I'm listening to way too much Massive Attack again.
I just finished my first exam. I should be studying for my other three, but I don't want to. I'm tired and cranky and really weirded out by the weather.
I wasn't really going to go all public about it, but that athletic banquet at my school the other day which I may or may not have blogged about? Was also an awards ceremony. And yeah, I got an award - two of them, actually - plus, on top of that, my medals from Regionals (which I was
pretty bummed about - geesh, I should have given myself a little credit; I came into that thing limping, with two braces, and got scratched from my two favourite events ever and all I could think of doing was whining about how I hadn't made it to city finals?

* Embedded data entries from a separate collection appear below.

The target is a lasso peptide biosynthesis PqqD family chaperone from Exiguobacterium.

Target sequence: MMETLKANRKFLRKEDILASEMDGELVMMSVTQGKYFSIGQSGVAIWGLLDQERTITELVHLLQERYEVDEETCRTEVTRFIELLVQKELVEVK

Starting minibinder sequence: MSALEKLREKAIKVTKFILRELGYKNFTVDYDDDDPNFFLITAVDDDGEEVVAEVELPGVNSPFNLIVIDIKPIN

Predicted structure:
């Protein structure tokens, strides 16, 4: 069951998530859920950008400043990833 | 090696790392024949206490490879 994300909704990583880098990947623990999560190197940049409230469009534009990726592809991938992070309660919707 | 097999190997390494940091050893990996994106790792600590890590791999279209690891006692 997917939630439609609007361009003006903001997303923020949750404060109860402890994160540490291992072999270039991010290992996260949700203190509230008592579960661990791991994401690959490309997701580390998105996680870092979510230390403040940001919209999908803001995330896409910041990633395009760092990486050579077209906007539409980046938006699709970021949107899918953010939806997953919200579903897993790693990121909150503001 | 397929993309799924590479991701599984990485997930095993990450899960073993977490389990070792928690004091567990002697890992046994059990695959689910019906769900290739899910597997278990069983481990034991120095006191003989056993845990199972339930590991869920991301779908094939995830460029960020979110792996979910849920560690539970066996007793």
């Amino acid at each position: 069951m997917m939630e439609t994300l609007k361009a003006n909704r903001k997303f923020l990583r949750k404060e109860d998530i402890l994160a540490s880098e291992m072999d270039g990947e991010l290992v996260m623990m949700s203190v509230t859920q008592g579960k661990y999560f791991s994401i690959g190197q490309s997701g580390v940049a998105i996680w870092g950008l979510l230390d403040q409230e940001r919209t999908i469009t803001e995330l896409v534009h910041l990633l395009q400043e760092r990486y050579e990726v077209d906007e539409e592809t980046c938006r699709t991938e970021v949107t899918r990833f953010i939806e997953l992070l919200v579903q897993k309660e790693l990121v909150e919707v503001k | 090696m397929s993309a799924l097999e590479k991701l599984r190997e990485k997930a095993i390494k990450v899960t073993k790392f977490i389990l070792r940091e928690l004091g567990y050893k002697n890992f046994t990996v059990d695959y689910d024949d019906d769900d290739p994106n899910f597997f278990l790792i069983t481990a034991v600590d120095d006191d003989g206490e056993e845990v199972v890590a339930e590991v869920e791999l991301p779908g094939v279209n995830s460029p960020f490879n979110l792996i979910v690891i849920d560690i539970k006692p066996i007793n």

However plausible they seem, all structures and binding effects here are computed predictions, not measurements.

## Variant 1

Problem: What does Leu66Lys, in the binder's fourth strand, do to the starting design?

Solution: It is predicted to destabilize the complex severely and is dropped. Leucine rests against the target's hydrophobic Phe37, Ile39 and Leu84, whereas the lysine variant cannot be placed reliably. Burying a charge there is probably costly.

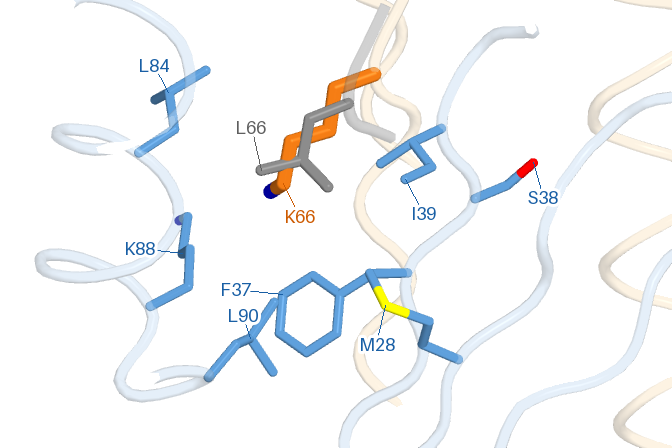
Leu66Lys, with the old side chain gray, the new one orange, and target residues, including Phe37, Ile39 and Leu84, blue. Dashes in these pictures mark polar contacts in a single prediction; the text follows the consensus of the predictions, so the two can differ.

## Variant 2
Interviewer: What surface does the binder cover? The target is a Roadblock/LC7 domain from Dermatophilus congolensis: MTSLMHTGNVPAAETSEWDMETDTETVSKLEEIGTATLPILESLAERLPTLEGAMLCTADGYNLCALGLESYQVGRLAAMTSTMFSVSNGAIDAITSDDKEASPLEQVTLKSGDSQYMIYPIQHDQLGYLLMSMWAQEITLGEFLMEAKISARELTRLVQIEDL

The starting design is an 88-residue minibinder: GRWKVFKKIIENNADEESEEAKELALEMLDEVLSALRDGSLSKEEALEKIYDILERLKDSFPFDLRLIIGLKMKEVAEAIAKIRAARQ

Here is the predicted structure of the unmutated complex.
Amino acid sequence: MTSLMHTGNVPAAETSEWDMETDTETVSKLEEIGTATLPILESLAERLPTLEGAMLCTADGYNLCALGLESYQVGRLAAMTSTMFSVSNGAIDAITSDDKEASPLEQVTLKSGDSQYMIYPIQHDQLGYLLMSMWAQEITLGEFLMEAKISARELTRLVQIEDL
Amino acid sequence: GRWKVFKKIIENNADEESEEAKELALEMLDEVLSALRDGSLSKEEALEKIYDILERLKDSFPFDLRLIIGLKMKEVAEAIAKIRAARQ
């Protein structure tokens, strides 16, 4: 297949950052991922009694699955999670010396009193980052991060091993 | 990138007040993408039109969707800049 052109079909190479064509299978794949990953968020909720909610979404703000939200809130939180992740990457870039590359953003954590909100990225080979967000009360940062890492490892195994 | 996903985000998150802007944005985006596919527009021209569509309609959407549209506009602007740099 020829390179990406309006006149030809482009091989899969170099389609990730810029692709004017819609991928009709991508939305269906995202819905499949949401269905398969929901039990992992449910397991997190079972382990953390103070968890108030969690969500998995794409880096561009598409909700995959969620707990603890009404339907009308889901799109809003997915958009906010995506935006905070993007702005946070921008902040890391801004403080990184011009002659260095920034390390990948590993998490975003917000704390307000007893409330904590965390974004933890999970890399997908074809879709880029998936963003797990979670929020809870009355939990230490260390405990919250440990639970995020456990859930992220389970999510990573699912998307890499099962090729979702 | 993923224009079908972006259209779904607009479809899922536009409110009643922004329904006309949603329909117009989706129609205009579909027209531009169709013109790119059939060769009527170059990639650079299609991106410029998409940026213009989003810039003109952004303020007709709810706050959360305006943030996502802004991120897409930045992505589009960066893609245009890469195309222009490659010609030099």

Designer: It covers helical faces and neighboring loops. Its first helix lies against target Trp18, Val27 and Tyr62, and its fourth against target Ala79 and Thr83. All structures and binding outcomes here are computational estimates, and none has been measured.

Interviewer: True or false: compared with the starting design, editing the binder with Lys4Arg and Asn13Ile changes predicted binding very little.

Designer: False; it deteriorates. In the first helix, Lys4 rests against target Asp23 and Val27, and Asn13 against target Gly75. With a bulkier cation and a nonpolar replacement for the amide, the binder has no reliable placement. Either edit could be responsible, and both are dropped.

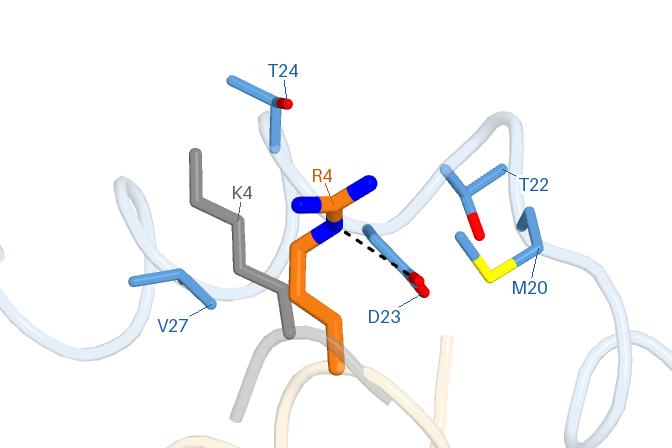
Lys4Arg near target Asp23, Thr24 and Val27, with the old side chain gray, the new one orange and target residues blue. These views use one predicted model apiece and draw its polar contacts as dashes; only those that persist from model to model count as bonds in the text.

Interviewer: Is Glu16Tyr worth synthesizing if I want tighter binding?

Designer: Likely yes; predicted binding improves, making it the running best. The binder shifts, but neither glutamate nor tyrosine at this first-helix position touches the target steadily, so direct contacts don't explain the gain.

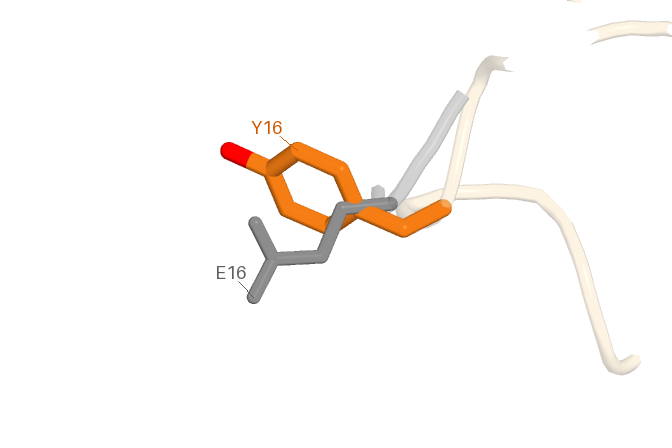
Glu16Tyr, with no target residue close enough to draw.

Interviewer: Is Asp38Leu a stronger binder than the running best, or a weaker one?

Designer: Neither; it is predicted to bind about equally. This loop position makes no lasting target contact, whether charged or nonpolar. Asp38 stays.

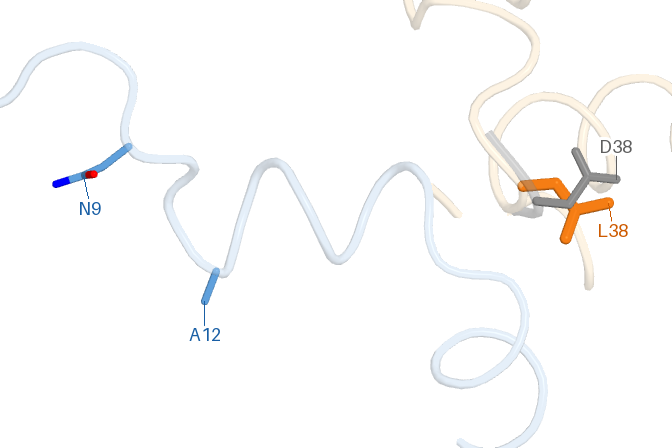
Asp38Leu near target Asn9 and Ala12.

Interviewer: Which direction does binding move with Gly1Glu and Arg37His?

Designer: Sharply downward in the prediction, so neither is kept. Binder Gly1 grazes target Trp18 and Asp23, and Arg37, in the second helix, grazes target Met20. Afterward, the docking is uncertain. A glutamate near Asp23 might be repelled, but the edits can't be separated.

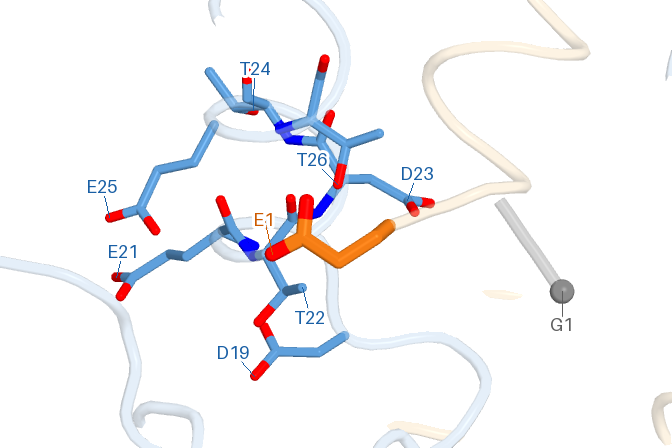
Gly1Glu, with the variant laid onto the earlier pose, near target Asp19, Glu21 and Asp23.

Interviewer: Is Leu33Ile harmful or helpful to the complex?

What kind of a dumbass am I, anyway? Don't answer that). And I didn't really want to talk about them; I still don't.
Here's why: It's been five months since I've been able to do any actual swimming. I got back in the pool two days ago and it was pretty nice, but I'm slow and my form sucks and it's hard and I'm all flubby and useless in the water. My five-k time's increased by nearly ten minutes - what used to be a 19:30 has turned into, well, something like a 27-29. It's not about the times, though - I've never been, nor am I going to be, first place at anything, which is just fine and well and cool. I got two MVP's for always showing up and trying hard - sports used to be just head games, but now I can't tell whether it's the wiring in my head or my arms that isn't working right...
Ack, this is even whinier.
Let me explain:
When you swim a lot, on a team, competitively, you work on form. A lot. It's safe to say that 90% of our swimming consisted of form or pacing drills. And when you do that a lot you start to swim more efficiently. Your hands don't pull straight back; they move in an S to grip the water, which becomes almost solid when you do that so it's almost like you're climbing up the bottom of the pool; your hip is supposed to drop down with that arm and rotate so that you look like you're wobbling, but what's really happening is that you're reducing the amount of water dragging on you to this slipstream that forms; watching Olympic swimmers, you can observe a bow wave forming that they kind of cruise behind. High elbows, don't let your hips snake, etcetera etcetera etcetera. People who are smarter and more athletic than I have written reams on the topic of drag reduction and freestyle technique. And this is freestyle, not butterfly. This is the first thing you get taught.
So I've lost my feel for the water. I'm just flailing. I still go pretty fast but there's no grace to it; I can't quite get my grip around it like I used to. And I'm frustrated and annoyed and I don't feel like I deserve these two ridiculously nice plaques and kind of ugly medals because that was a different person who got them. It doesn't really feel real any more. It all happened to someone else, a very long time ago, and the only reason I know that it really did happen is because I miss everything about just being there, at six forty-five AM, trying to fit a swim cap over hair still plastered down with snow and not being able to do it because I was laughing so hard - and I guess you can't miss something if it wasn't really there to begin with.
I'm bad with people, especially people my age, unless there's something between them and me. Like a computer screen, or that nasty fucker of a hill at Centennial, or hundred-meter repeats of rabbits and... oh, fuck, I don't know. A bunch of the seniors are graduating this year, too, all really cool, really nice people who I never would have got to talk to otherwise, who I can't talk to outside the pool, and who I'm never going to see again, and I hate this, I hate this, I hate this so much. I want to get a time machine, grab this stupid shit, give it to me-of-five-months-ago and then punch myself for not realizing how good I had it and still - and
still - complaining. I sure as hell don't feel like I deserve all the awards and shit now. They're not really mine.
Okay. Now that's off my chest.
Other than that, things have been alright. I sound more upset here than I actually am; mostly, I'm just nervous over exams and kind of tired, and the bio exam went over really well although I should have probably not drawn a polka-dotted squid on the cover page and neither teacher nor textbook had any clue what a mesosome was, but everything else was fine. I'm more worried over physics and chem, really.
And my EeePC exploded the other day. I plugged it into one of our (still not properly installed) sockets and there was some sort of short-circuit.. odd, because I'd plugged it into that outlet several times before and it was fine, but now it's broken. It rained on my camera the other day, too. I made my first video for a physics project, and my mother and I planted five trees, three of which had rootballs with a diameter the size of my entire torso and weighed more than the two of us combined.